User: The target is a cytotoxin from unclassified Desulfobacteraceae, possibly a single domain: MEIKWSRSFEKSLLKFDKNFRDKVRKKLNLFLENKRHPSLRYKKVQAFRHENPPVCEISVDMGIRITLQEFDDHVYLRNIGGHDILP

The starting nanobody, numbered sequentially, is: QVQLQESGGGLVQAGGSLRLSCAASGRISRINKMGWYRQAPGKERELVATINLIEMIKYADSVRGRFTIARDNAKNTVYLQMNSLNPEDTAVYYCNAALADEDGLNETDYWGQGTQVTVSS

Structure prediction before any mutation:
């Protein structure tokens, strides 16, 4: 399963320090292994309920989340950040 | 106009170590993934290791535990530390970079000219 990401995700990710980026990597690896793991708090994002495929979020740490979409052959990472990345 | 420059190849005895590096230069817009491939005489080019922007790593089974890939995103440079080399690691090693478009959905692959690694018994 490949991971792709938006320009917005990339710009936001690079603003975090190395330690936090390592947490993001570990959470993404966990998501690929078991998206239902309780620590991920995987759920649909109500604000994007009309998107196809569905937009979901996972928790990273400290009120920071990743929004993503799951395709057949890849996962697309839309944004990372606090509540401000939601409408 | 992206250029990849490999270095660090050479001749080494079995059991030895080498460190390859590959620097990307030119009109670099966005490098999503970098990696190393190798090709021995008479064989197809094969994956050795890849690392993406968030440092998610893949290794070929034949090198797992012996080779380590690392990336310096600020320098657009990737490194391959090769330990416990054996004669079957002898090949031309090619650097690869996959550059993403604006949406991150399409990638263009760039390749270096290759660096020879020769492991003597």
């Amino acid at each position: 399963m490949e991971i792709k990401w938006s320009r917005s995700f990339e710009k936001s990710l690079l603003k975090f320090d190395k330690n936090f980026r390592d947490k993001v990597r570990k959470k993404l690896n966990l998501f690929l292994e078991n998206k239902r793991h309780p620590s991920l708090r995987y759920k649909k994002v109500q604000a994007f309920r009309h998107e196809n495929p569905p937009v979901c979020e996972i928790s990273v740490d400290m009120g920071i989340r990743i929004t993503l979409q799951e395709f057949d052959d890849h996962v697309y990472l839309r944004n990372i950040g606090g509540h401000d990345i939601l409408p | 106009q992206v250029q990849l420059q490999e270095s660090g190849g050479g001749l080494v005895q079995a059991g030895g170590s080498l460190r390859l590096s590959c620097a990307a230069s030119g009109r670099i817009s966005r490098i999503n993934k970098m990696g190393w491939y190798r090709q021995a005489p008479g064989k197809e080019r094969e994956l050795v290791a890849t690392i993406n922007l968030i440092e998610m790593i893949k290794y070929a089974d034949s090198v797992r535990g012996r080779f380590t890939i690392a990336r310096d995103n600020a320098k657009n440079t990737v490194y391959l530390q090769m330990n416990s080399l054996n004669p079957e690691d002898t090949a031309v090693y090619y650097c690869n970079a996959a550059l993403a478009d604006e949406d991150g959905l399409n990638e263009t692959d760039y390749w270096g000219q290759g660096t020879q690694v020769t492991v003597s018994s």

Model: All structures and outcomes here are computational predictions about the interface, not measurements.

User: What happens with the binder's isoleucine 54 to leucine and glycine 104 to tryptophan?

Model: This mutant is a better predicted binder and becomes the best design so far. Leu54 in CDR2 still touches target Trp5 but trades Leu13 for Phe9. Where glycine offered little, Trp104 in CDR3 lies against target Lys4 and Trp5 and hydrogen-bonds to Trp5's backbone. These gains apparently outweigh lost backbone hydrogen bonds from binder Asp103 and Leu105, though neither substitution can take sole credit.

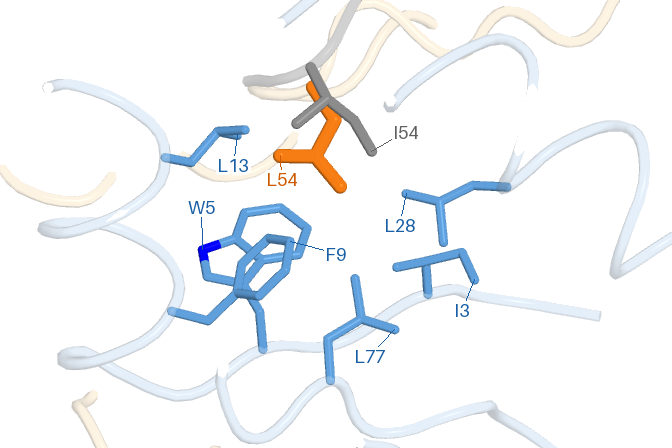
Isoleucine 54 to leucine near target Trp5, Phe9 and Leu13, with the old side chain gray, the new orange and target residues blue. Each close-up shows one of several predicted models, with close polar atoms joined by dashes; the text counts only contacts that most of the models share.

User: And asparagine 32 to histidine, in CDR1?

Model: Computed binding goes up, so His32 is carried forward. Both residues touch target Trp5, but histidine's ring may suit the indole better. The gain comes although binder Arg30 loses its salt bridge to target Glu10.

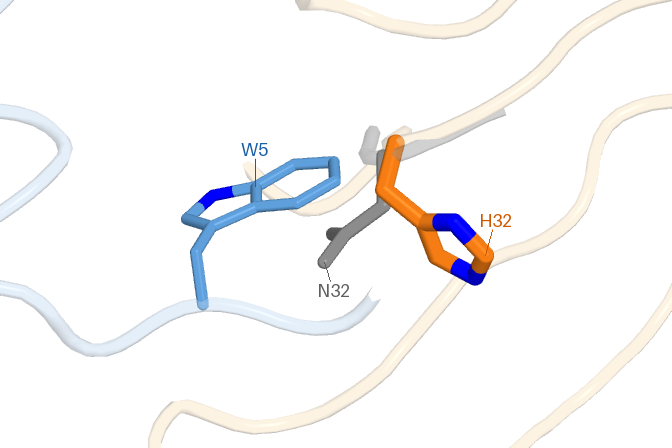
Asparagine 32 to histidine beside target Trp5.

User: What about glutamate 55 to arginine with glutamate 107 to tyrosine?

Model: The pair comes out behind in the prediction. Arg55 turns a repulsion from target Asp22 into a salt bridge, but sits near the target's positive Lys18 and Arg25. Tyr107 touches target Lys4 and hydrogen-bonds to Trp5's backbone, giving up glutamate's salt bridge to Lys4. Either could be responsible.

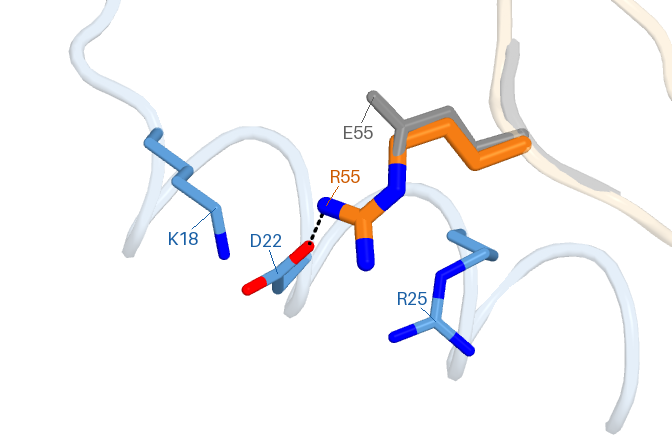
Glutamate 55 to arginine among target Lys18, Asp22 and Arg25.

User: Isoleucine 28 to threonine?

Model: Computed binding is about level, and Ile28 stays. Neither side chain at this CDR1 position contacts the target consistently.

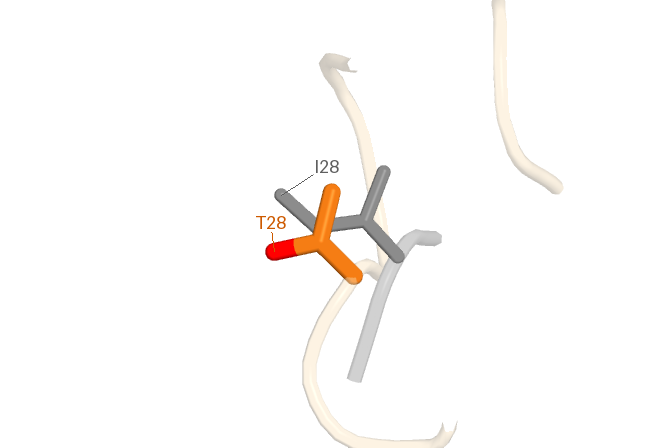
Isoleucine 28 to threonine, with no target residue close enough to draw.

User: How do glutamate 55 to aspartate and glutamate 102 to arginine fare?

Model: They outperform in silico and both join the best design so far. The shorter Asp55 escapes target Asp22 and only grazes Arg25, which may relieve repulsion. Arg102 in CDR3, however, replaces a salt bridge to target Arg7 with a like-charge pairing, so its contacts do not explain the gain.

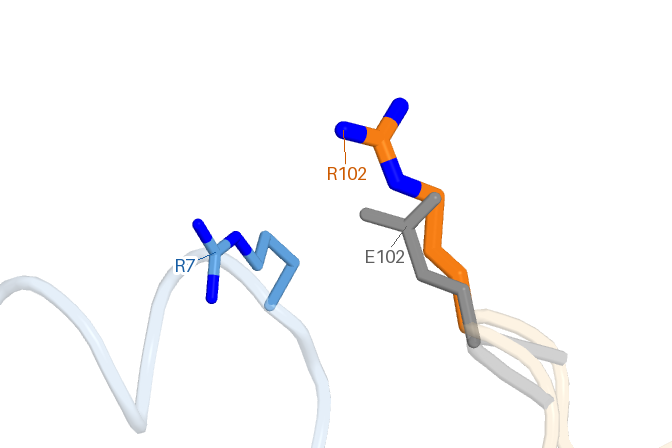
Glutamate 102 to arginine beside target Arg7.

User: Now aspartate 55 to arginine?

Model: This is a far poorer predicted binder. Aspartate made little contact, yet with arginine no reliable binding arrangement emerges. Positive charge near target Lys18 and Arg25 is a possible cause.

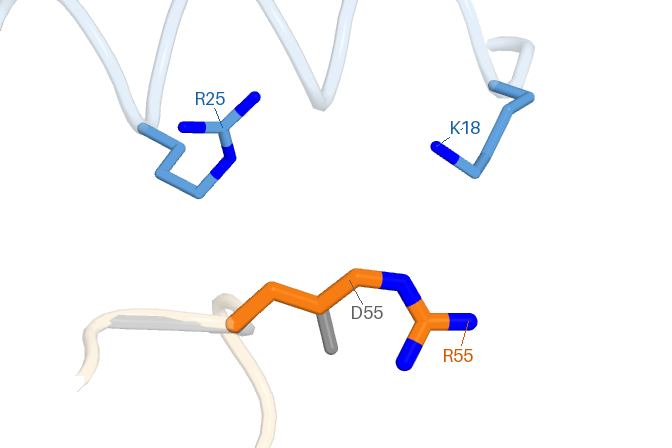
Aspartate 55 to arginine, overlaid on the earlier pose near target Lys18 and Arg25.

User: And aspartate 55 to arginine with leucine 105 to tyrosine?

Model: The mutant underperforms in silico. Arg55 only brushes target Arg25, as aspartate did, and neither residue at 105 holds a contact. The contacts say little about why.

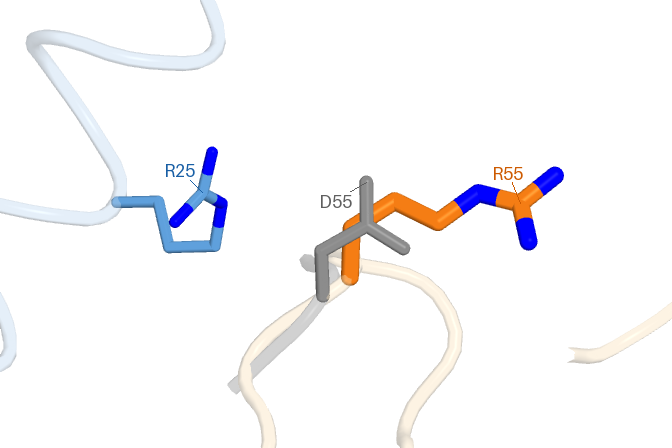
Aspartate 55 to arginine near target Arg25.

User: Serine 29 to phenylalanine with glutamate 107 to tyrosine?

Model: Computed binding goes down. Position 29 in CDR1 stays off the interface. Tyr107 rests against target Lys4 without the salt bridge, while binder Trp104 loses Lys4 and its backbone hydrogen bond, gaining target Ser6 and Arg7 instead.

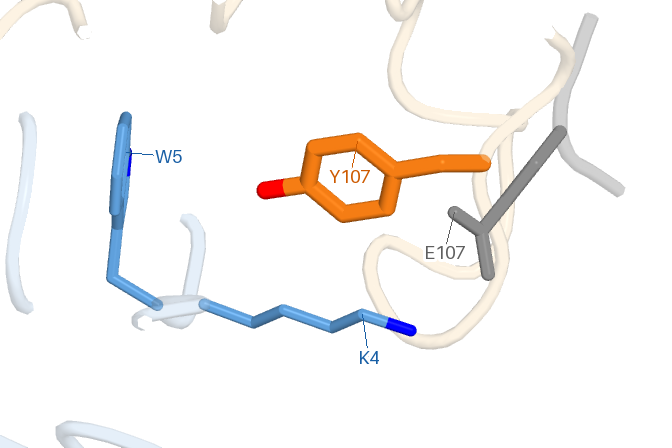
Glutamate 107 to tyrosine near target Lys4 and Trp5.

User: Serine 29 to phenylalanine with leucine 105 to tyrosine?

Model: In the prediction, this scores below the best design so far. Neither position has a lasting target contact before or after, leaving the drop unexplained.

→ **WHAT YOU SHOULD DO**:
Report the number of lines in the listing that include the string "stays"; give nothing but the number.

→ **ANSWER TO THIS TASK**:
2